Without the pictures, write the listing below out again, line for line.

→ RECORDS SHOWN:
-=-=-=-=-
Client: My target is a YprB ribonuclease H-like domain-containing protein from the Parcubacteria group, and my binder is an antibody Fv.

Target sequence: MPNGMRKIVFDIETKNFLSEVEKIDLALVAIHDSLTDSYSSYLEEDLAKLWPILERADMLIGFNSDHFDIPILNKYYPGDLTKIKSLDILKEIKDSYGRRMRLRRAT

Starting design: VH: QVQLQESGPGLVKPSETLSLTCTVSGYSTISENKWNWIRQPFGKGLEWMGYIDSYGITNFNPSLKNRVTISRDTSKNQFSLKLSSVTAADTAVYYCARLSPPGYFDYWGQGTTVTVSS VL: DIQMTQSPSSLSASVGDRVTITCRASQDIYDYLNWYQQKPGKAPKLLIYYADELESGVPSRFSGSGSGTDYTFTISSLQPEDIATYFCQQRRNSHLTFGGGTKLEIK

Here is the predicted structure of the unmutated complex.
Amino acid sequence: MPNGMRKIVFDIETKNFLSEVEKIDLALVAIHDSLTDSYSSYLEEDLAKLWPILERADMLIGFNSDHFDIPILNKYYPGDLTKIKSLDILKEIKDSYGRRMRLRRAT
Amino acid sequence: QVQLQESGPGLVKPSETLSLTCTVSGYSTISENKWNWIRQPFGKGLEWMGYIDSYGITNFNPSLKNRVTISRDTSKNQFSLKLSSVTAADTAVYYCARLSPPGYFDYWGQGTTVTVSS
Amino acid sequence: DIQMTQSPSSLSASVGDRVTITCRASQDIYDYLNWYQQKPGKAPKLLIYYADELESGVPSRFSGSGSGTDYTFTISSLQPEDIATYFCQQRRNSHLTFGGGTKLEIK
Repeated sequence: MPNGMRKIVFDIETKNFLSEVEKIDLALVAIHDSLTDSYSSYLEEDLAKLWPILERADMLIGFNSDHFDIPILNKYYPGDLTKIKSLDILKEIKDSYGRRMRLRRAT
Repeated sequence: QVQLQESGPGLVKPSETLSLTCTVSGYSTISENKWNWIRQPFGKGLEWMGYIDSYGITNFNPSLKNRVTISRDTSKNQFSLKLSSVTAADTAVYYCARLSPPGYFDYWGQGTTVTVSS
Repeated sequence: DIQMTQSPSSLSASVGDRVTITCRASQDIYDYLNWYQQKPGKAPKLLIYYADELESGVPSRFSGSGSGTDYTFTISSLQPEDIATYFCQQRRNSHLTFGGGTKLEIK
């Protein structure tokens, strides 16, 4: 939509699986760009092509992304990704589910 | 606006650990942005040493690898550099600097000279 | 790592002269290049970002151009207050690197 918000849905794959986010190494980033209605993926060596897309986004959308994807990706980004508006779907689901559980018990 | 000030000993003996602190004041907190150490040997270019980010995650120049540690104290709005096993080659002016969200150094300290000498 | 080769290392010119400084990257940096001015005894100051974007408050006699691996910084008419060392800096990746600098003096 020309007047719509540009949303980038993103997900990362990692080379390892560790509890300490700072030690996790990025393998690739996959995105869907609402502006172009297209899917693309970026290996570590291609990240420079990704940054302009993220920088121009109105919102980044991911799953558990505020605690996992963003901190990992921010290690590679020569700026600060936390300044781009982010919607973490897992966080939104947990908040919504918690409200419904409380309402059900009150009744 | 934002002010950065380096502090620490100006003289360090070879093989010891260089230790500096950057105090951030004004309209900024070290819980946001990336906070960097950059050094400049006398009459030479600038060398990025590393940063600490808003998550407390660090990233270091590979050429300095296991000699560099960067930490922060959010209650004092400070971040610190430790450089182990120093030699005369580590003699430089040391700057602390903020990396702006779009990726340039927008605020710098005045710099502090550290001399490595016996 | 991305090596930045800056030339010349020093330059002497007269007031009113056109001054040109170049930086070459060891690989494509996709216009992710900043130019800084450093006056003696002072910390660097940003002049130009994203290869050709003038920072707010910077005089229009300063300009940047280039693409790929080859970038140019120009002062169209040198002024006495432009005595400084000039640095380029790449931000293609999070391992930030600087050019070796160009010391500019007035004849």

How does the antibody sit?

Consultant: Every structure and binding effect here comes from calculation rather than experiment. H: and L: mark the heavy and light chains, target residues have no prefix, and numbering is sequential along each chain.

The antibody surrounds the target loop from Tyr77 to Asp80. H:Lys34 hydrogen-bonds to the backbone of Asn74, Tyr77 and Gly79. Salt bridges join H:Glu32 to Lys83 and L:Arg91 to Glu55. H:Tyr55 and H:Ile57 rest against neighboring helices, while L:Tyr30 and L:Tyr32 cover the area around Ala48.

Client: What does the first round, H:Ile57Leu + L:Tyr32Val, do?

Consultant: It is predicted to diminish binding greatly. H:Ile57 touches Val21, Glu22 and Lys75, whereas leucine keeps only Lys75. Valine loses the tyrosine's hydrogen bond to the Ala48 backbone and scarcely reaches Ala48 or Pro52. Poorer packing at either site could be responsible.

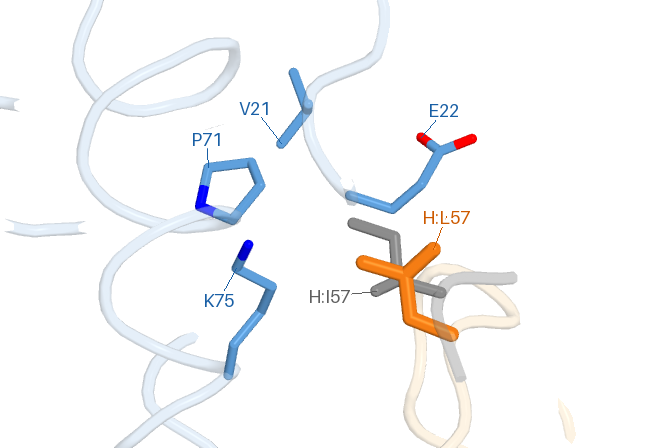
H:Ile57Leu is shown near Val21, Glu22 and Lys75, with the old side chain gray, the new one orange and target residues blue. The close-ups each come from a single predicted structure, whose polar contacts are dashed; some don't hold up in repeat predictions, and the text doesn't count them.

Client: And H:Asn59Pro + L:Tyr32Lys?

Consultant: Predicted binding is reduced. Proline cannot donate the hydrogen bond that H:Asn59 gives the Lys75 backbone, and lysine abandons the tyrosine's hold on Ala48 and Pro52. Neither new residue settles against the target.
-=-=-=-=-
→ ANSWER SECTION:
Client: My target is a YprB ribonuclease H-like domain-containing protein from the Parcubacteria group, and my binder is an antibody Fv.

Target sequence: MPNGMRKIVFDIETKNFLSEVEKIDLALVAIHDSLTDSYSSYLEEDLAKLWPILERADMLIGFNSDHFDIPILNKYYPGDLTKIKSLDILKEIKDSYGRRMRLRRAT

Starting design: VH: QVQLQESGPGLVKPSETLSLTCTVSGYSTISENKWNWIRQPFGKGLEWMGYIDSYGITNFNPSLKNRVTISRDTSKNQFSLKLSSVTAADTAVYYCARLSPPGYFDYWGQGTTVTVSS VL: DIQMTQSPSSLSASVGDRVTITCRASQDIYDYLNWYQQKPGKAPKLLIYYADELESGVPSRFSGSGSGTDYTFTISSLQPEDIATYFCQQRRNSHLTFGGGTKLEIK

Here is the predicted structure of the unmutated complex.
Amino acid sequence: MPNGMRKIVFDIETKNFLSEVEKIDLALVAIHDSLTDSYSSYLEEDLAKLWPILERADMLIGFNSDHFDIPILNKYYPGDLTKIKSLDILKEIKDSYGRRMRLRRAT
Amino acid sequence: QVQLQESGPGLVKPSETLSLTCTVSGYSTISENKWNWIRQPFGKGLEWMGYIDSYGITNFNPSLKNRVTISRDTSKNQFSLKLSSVTAADTAVYYCARLSPPGYFDYWGQGTTVTVSS
Amino acid sequence: DIQMTQSPSSLSASVGDRVTITCRASQDIYDYLNWYQQKPGKAPKLLIYYADELESGVPSRFSGSGSGTDYTFTISSLQPEDIATYFCQQRRNSHLTFGGGTKLEIK
Repeated sequence: MPNGMRKIVFDIETKNFLSEVEKIDLALVAIHDSLTDSYSSYLEEDLAKLWPILERADMLIGFNSDHFDIPILNKYYPGDLTKIKSLDILKEIKDSYGRRMRLRRAT
Repeated sequence: QVQLQESGPGLVKPSETLSLTCTVSGYSTISENKWNWIRQPFGKGLEWMGYIDSYGITNFNPSLKNRVTISRDTSKNQFSLKLSSVTAADTAVYYCARLSPPGYFDYWGQGTTVTVSS
Repeated sequence: DIQMTQSPSSLSASVGDRVTITCRASQDIYDYLNWYQQKPGKAPKLLIYYADELESGVPSRFSGSGSGTDYTFTISSLQPEDIATYFCQQRRNSHLTFGGGTKLEIK
């Protein structure tokens, strides 16, 4: 939509699986760009092509992304990704589910 | 606006650990942005040493690898550099600097000279 | 790592002269290049970002151009207050690197 918000849905794959986010190494980033209605993926060596897309986004959308994807990706980004508006779907689901559980018990 | 000030000993003996602190004041907190150490040997270019980010995650120049540690104290709005096993080659002016969200150094300290000498 | 080769290392010119400084990257940096001015005894100051974007408050006699691996910084008419060392800096990746600098003096 020309007047719509540009949303980038993103997900990362990692080379390892560790509890300490700072030690996790990025393998690739996959995105869907609402502006172009297209899917693309970026290996570590291609990240420079990704940054302009993220920088121009109105919102980044991911799953558990505020605690996992963003901190990992921010290690590679020569700026600060936390300044781009982010919607973490897992966080939104947990908040919504918690409200419904409380309402059900009150009744 | 934002002010950065380096502090620490100006003289360090070879093989010891260089230790500096950057105090951030004004309209900024070290819980946001990336906070960097950059050094400049006398009459030479600038060398990025590393940063600490808003998550407390660090990233270091590979050429300095296991000699560099960067930490922060959010209650004092400070971040610190430790450089182990120093030699005369580590003699430089040391700057602390903020990396702006779009990726340039927008605020710098005045710099502090550290001399490595016996 | 991305090596930045800056030339010349020093330059002497007269007031009113056109001054040109170049930086070459060891690989494509996709216009992710900043130019800084450093006056003696002072910390660097940003002049130009994203290869050709003038920072707010910077005089229009300063300009940047280039693409790929080859970038140019120009002062169209040198002024006495432009005595400084000039640095380029790449931000293609999070391992930030600087050019070796160009010391500019007035004849």

How does the antibody sit?

Consultant: Every structure and binding effect here comes from calculation rather than experiment. H: and L: mark the heavy and light chains, target residues have no prefix, and numbering is sequential along each chain.

The antibody surrounds the target loop from Tyr77 to Asp80. H:Lys34 hydrogen-bonds to the backbone of Asn74, Tyr77 and Gly79. Salt bridges join H:Glu32 to Lys83 and L:Arg91 to Glu55. H:Tyr55 and H:Ile57 rest against neighboring helices, while L:Tyr30 and L:Tyr32 cover the area around Ala48.

Client: What does the first round, H:Ile57Leu + L:Tyr32Val, do?

Consultant: It is predicted to diminish binding greatly. H:Ile57 touches Val21, Glu22 and Lys75, whereas leucine keeps only Lys75. Valine loses the tyrosine's hydrogen bond to the Ala48 backbone and scarcely reaches Ala48 or Pro52. Poorer packing at either site could be responsible.

H:Ile57Leu is shown near Val21, Glu22 and Lys75, with the old side chain gray, the new one orange and target residues blue. The close-ups each come from a single predicted structure, whose polar contacts are dashed; some don't hold up in repeat predictions, and the text doesn't count them.

Client: And H:Asn59Pro + L:Tyr32Lys?

Consultant: Predicted binding is reduced. Proline cannot donate the hydrogen bond that H:Asn59 gives the Lys75 backbone, and lysine abandons the tyrosine's hold on Ala48 and Pro52. Neither new residue settles against the target.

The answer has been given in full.